M. Bernard Martel - La CCI de l'Ouest a édité une petite plaquette avant que ne surviennent les inondations de la Somme, et pronostiquait déjà quelques aménagements nécessaires.

M. Pierre Olivier Viac - De son côté, la CCI de Paris a publié un petit fascicule de propositions sur l'environnement afin de prévenir les risques pour les entreprises.

M. Patrice Arnoux - L'idée de départ de ce projet était de recenser et de cartographier toutes les entreprises situées en zone inondable et d'élaborer des plans d'urgence, comme pour les risques technologiques. Par ailleurs, il s'agit également d'améliorer les nombreux outils existants. En effet, face au grand nombre d'intervenants, on ne sait plus à qui s'adresser. Enfin, il s'agit de développer une véritable politique de prévention en envisageant des servitudes sur les zones de rétention des crues. Une maîtrise de l'urbanisation existe déjà pour les installations à risques ; pourquoi ne pas transférer cette idée aux cours d'eau ?

M. Pierre Olivier Viac - Les conseillers environnement des CCI font aujourd'hui de la prévention auprès des entreprises installées sur des zones inondables afin de les conseiller pour le jour où elles seront inondées.

M. le Président - Avez-vous dressé un inventaire de l'ensemble des zones à risque dans toute la France ? En fait, j'ai l'impression que, au cours des décennies récentes, pour des raisons de prix du terrain, on a créé beaucoup de zones d'activité sur des terrains restés sans acheteurs parce qu'inondables.

M. Patrice Arnoux - En effet, la plupart du temps, les zones industrielles se sont installées en bordure des cours d'eau et les collectivités locales ont incité les industriels à venir construire là. Le risque est aujourd'hui maximum pour l'industriel car on l'a incité à venir s'installer, mais on peut lui demander demain de partir.

M. le Président - Avez-vous chiffré cette vulnérabilité ?

M. Patrice Arnoux - Il faudrait effectuer un recensement auprès de toutes les CCI du territoire.

M. François Gerbaud - Si nous faisions aujourd'hui un inventaire, celui-ci serait fiable car il ferait apparaître de nouveaux risques compte tenu des pluies récentes.

M. Bernard Martel - En fait, on décidait à l'époque d'installer les entreprises le long des canaux car elles étaient approvisionnées par bateau.

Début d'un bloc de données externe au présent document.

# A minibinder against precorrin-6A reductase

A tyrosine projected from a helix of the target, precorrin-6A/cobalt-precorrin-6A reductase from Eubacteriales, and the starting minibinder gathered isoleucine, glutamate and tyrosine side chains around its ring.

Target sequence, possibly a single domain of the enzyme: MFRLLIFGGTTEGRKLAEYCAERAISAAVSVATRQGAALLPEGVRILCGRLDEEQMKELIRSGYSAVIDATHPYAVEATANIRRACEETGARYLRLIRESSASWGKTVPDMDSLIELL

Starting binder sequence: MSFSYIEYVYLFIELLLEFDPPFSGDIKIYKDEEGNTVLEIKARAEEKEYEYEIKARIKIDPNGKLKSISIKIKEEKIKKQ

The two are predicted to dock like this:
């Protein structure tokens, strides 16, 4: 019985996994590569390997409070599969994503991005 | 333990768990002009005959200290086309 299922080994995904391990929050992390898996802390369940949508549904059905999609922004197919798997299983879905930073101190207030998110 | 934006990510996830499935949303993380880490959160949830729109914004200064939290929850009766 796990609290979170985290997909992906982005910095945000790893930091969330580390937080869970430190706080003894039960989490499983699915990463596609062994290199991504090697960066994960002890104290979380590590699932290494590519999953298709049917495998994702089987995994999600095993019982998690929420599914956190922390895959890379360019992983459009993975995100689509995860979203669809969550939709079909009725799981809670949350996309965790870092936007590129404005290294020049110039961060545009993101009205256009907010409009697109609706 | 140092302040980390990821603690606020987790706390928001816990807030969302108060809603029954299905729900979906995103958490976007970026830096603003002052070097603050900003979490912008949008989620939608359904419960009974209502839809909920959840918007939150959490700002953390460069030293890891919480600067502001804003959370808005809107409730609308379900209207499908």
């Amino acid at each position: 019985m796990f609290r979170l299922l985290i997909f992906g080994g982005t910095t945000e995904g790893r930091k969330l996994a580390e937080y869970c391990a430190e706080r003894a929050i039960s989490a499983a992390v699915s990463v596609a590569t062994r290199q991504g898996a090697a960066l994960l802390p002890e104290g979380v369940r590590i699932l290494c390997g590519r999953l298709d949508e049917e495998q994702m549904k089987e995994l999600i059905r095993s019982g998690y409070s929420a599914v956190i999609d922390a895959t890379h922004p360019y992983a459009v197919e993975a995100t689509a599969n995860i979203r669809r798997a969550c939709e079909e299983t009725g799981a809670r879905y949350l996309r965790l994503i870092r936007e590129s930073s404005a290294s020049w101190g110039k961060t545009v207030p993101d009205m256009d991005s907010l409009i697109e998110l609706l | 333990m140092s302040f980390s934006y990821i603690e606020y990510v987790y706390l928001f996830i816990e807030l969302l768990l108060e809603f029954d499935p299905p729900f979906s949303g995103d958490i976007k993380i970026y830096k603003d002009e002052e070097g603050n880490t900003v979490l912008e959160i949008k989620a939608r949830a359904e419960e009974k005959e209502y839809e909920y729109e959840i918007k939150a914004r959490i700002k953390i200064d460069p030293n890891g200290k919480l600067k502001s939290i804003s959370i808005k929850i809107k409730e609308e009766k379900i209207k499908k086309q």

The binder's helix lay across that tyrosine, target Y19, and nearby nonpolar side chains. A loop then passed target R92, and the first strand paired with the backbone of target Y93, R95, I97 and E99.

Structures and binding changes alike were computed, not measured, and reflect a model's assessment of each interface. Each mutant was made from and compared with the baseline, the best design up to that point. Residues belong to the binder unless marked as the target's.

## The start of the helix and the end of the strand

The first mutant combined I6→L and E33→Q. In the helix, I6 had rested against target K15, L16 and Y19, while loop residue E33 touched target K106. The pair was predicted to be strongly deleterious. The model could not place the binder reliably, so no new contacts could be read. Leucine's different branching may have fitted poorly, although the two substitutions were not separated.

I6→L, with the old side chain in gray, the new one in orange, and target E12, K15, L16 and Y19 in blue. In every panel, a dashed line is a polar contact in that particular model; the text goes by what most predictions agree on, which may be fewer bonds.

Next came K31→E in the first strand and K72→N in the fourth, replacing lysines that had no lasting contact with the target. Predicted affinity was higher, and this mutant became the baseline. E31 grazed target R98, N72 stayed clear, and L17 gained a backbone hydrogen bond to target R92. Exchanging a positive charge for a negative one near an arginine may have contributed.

M. Michel Souplet - L'Oise a débordé deux fois de suite dans les années 1990. Nous avons donc construit les zones industrielles 80 centimètres plus haut afin d'avoir une certaine sécurité. Nous n'avons pas de raison d'arrêter une zone industrielle quand cela joue sur si peu. On peut sauver ces usines.

M. le Président - Je vous remercie de votre présence aujourd'hui. Vous pourrez porter témoignage à l'extérieur du travail que mène le Sénat. Vous serez bien évidemment destinataires du rapport.